= Ned J. Parsekian =

Politician from New Jersey, US (1921-2028)

Ned J. Parsekian (August 29, 1921 – June 9, 2008) was an American lawyer and politician who headed the New Jersey Motor Vehicle Commission and served in the New Jersey Senate, representing Bergen County, New Jersey.

The son of immigrants who escaped the Armenian Genocide, Parsekian was born in Springfield, Massachusetts, on August 29, 1921. He attended New York University and then served as a pilot in the United States Army Air Force before using the GI Bill to earn degrees at Columbia University and Columbia Law School.
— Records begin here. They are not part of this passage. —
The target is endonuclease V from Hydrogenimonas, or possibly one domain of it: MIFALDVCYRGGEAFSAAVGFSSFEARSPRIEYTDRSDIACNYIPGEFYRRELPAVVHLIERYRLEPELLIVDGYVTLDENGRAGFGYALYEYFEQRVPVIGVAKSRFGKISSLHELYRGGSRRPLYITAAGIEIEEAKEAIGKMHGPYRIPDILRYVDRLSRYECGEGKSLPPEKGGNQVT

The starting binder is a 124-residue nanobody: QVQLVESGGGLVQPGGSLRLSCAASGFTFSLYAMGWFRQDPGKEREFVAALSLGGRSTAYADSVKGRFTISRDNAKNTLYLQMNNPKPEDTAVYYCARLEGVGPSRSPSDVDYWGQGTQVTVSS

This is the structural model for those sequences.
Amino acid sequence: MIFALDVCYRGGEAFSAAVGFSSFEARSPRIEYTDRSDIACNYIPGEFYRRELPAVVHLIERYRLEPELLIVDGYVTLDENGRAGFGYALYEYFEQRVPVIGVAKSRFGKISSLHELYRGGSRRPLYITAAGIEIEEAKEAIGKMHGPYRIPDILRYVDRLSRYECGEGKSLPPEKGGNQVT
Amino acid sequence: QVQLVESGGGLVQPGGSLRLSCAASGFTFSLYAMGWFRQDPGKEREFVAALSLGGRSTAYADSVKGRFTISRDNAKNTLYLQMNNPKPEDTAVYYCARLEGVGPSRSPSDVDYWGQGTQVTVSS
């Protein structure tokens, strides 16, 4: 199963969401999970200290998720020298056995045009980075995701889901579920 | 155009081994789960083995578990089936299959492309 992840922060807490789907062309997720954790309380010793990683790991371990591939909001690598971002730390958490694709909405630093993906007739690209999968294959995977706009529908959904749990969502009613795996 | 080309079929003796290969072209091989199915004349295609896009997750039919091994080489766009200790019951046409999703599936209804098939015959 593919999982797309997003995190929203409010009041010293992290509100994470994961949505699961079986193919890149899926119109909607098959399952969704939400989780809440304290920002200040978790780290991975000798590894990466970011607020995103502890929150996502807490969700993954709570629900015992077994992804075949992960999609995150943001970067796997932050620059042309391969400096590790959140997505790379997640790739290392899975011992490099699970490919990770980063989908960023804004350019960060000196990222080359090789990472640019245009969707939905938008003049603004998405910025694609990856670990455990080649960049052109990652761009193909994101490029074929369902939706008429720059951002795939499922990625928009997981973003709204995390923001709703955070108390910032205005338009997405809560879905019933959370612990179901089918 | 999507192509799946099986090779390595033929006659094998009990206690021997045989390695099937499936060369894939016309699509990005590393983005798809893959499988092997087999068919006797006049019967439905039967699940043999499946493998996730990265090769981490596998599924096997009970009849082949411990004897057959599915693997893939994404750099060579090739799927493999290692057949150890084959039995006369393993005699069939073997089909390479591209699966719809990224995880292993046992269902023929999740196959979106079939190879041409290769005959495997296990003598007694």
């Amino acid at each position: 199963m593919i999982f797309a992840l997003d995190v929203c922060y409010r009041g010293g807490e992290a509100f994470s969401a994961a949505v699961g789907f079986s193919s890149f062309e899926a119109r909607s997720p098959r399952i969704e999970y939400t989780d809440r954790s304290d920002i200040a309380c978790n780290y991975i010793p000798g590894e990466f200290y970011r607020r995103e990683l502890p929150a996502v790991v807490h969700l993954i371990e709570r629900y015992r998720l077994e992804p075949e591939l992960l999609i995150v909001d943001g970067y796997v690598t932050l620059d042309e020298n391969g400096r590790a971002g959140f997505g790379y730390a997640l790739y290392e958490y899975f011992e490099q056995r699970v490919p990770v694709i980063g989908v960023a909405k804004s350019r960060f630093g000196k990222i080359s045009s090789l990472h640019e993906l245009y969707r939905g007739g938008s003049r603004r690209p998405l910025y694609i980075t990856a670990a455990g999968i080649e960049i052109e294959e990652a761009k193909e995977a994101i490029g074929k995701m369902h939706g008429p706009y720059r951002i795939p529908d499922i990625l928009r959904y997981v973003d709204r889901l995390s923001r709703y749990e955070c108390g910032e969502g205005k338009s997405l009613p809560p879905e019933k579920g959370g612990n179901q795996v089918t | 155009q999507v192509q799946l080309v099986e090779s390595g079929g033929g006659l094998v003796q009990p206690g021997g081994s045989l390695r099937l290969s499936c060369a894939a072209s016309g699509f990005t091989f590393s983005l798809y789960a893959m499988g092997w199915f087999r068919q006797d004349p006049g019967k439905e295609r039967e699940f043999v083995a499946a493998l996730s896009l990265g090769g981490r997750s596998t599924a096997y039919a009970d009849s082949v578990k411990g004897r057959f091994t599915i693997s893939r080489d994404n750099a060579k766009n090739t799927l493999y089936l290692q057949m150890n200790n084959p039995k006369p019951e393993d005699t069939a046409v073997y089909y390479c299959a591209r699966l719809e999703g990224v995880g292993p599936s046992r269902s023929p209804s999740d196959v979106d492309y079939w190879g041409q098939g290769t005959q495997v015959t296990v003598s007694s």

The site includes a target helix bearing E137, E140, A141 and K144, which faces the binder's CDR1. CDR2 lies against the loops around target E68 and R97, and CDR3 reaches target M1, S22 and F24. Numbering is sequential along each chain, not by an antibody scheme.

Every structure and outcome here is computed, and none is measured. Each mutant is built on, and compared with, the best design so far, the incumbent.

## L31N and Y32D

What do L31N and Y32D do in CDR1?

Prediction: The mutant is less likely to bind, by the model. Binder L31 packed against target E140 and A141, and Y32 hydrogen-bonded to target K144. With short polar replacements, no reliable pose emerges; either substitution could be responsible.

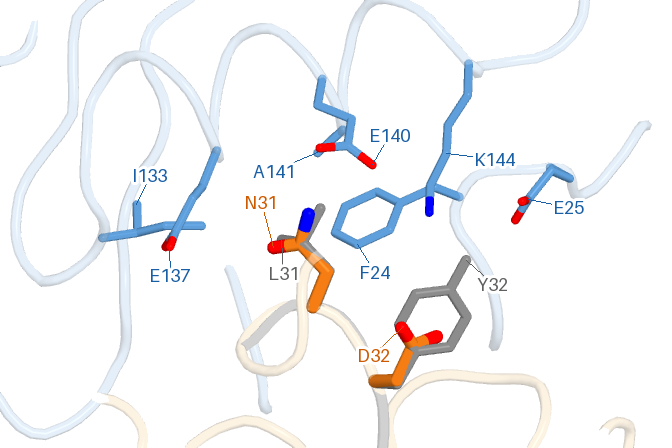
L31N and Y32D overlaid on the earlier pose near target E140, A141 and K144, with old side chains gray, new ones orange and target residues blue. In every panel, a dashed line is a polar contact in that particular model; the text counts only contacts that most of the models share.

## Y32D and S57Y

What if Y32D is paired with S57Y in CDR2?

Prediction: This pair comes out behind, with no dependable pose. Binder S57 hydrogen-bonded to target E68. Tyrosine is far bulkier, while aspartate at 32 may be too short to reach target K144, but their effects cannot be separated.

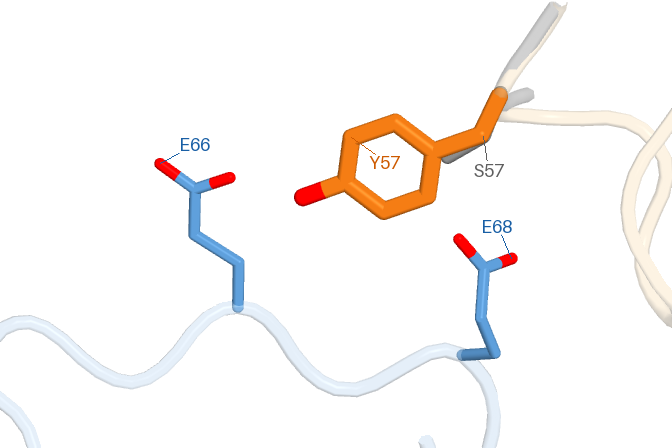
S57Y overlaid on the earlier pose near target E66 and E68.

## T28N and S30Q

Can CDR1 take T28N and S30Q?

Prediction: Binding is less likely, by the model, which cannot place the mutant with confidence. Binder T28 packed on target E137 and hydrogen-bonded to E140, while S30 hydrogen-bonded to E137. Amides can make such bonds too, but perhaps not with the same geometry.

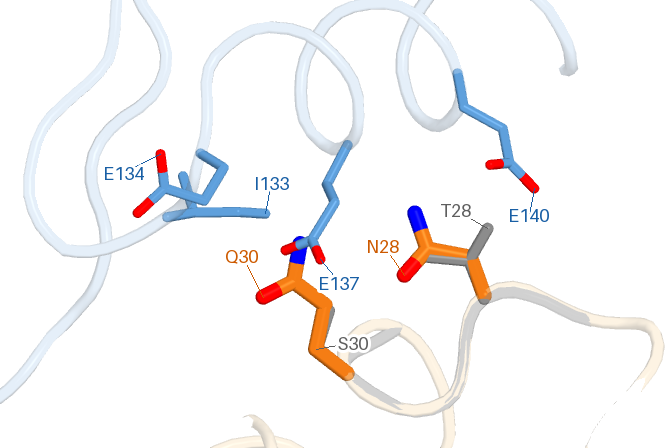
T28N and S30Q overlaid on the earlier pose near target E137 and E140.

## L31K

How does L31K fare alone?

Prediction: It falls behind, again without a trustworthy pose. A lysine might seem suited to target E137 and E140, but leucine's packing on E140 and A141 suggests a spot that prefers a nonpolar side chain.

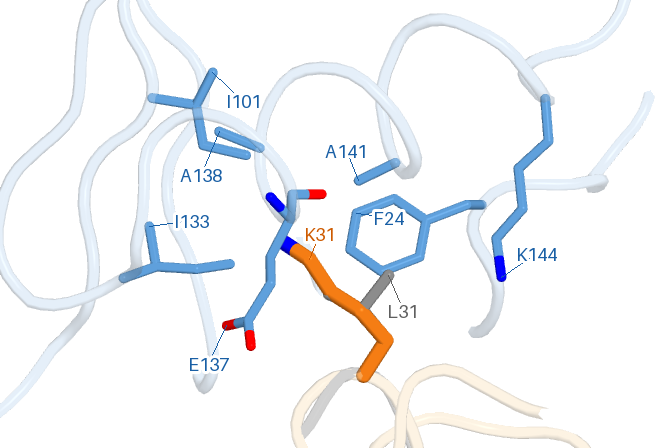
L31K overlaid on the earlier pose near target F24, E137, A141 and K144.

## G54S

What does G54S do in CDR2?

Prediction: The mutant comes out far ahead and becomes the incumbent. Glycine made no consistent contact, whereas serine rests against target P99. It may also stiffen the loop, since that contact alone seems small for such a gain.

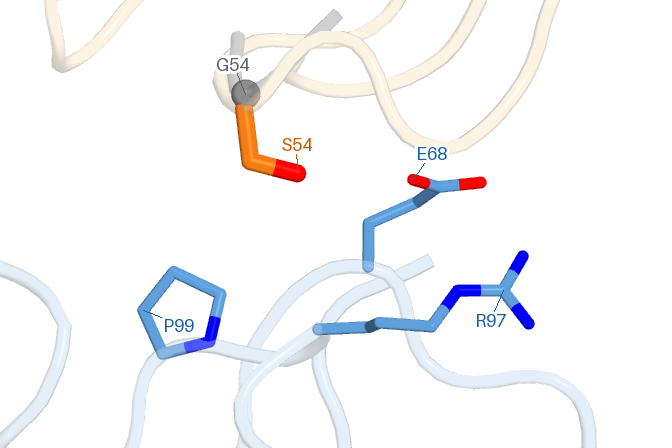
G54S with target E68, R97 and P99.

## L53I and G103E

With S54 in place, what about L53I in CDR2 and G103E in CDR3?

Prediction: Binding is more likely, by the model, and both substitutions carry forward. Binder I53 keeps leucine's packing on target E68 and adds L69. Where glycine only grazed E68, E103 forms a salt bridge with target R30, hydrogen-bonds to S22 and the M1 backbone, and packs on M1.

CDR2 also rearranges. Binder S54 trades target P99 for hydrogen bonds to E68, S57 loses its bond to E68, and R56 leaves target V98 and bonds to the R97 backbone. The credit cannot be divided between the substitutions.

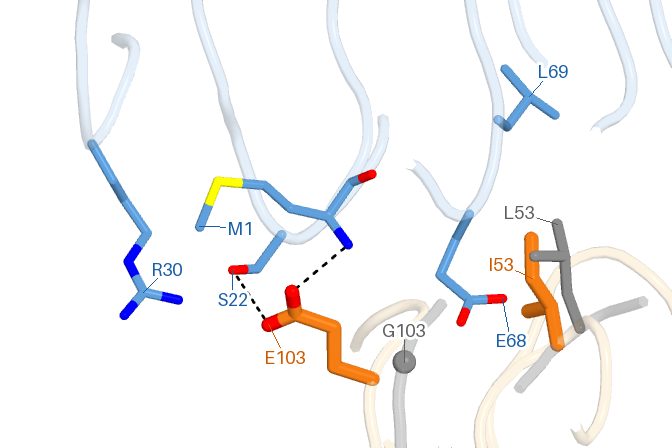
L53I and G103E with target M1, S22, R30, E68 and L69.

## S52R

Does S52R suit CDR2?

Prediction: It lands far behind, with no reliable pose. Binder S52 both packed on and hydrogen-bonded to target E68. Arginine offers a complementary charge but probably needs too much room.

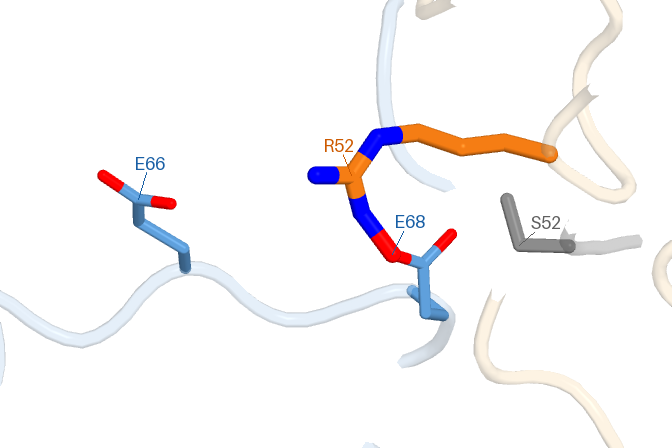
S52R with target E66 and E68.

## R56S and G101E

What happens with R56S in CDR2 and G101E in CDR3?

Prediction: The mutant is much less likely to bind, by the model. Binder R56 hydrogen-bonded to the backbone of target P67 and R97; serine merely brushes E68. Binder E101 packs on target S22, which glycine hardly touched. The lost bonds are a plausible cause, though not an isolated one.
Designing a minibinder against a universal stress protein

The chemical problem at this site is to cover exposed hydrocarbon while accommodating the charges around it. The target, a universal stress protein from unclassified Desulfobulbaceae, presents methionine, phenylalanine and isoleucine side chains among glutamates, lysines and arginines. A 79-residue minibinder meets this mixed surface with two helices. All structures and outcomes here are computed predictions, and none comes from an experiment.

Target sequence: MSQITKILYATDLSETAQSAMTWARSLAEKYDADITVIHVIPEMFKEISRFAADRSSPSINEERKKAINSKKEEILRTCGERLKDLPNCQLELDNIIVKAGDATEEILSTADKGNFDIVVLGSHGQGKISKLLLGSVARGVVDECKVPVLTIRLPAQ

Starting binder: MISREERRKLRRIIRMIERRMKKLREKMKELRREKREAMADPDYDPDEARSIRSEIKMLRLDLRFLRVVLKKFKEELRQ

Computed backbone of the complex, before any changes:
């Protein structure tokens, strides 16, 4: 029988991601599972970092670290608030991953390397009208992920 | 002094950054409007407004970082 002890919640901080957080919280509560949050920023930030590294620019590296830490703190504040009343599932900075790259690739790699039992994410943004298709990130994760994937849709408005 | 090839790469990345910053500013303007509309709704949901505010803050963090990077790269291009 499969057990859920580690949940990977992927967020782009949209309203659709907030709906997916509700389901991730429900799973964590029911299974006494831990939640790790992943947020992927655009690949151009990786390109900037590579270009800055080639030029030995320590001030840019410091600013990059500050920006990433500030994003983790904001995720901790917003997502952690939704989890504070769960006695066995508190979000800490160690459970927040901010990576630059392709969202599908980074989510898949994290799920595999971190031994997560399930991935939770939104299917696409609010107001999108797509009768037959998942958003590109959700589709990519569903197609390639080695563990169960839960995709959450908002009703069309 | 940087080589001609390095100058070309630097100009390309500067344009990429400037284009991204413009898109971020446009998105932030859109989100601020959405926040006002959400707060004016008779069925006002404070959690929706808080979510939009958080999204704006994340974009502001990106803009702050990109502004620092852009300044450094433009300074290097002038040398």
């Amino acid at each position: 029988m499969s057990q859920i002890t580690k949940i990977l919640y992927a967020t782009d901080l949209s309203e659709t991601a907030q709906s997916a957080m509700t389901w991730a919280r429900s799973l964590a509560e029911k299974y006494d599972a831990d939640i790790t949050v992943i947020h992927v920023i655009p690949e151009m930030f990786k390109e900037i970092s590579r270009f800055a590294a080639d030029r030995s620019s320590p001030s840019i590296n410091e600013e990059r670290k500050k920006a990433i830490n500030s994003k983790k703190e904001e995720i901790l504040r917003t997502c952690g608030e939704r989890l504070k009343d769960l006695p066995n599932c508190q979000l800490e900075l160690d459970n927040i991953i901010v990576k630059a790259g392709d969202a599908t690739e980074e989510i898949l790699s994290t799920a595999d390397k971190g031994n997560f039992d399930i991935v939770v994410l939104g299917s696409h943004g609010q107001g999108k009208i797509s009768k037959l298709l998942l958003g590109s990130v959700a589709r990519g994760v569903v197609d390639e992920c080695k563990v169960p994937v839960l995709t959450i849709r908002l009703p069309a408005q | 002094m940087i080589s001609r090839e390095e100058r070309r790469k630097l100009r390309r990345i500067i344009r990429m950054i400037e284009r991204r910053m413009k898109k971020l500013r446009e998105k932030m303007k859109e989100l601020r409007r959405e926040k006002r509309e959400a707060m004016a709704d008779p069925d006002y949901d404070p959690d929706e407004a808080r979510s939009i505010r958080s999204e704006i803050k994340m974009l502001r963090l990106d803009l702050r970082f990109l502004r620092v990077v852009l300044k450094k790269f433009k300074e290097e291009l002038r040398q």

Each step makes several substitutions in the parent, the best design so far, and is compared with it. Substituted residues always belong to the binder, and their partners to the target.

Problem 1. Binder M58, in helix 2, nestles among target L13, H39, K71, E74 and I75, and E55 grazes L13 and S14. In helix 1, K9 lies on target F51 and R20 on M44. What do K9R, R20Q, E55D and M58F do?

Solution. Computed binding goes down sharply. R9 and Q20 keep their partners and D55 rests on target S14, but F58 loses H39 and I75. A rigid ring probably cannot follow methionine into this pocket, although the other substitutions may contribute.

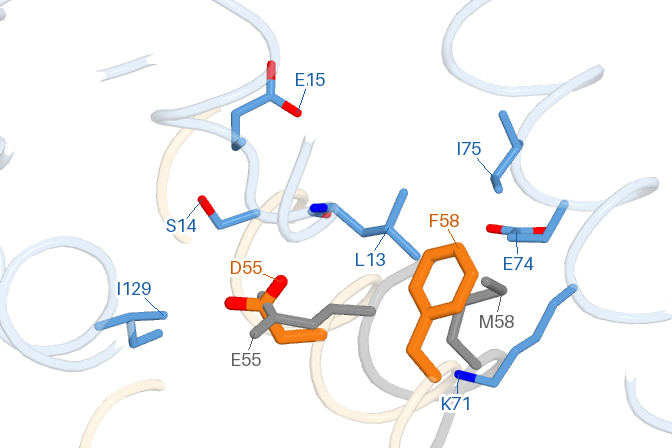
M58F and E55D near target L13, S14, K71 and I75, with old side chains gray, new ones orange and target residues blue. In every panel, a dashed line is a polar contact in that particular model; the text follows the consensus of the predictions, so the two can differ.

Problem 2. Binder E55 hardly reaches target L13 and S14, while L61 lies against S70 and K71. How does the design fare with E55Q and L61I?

In January 1959, he was sworn in on an acting basis and nominated to head the New Jersey Motor Vehicle Commission by Governor of New Jersey Robert B. Meyner. For years, Walter H. Jones of Bergen County blocked the nomination. Parsekian served as acting director for three years until Pierce H. Deamer Jr. consented to the nomination. Senators had objected to his confirmation because he vigorously opposed the widespread practice of state senators fixing motor vehicle tickets. Then a resident of Flemington, New Jersey, Parsekian resigned from his position in May 1964.

Governor Richard J. Hughes nominated Parsekian to the New Jersey Superior Court in August 1964, but Deamer refused to sign off and the nomination was withdrawn.

A resident of Ridgewood, New Jersey, Parsekian was one of four Democrats elected in 1965 to represent the 13th Senatorial District in the New Jersey Senate, alongside Matthew Feldman, Alfred Kiefer and Jeremiah F. O'Connor. Parsekian and Assemblyman Vito Albanese introduced legislation in June 1966 that would eliminate the Borough of Teterboro and divide it up into four adjacent municipalities. Parsekian lost his re-election bid in 1967, as Republicans swept all five seats.

He died in Sarasota, Florida, on June 8, 2008.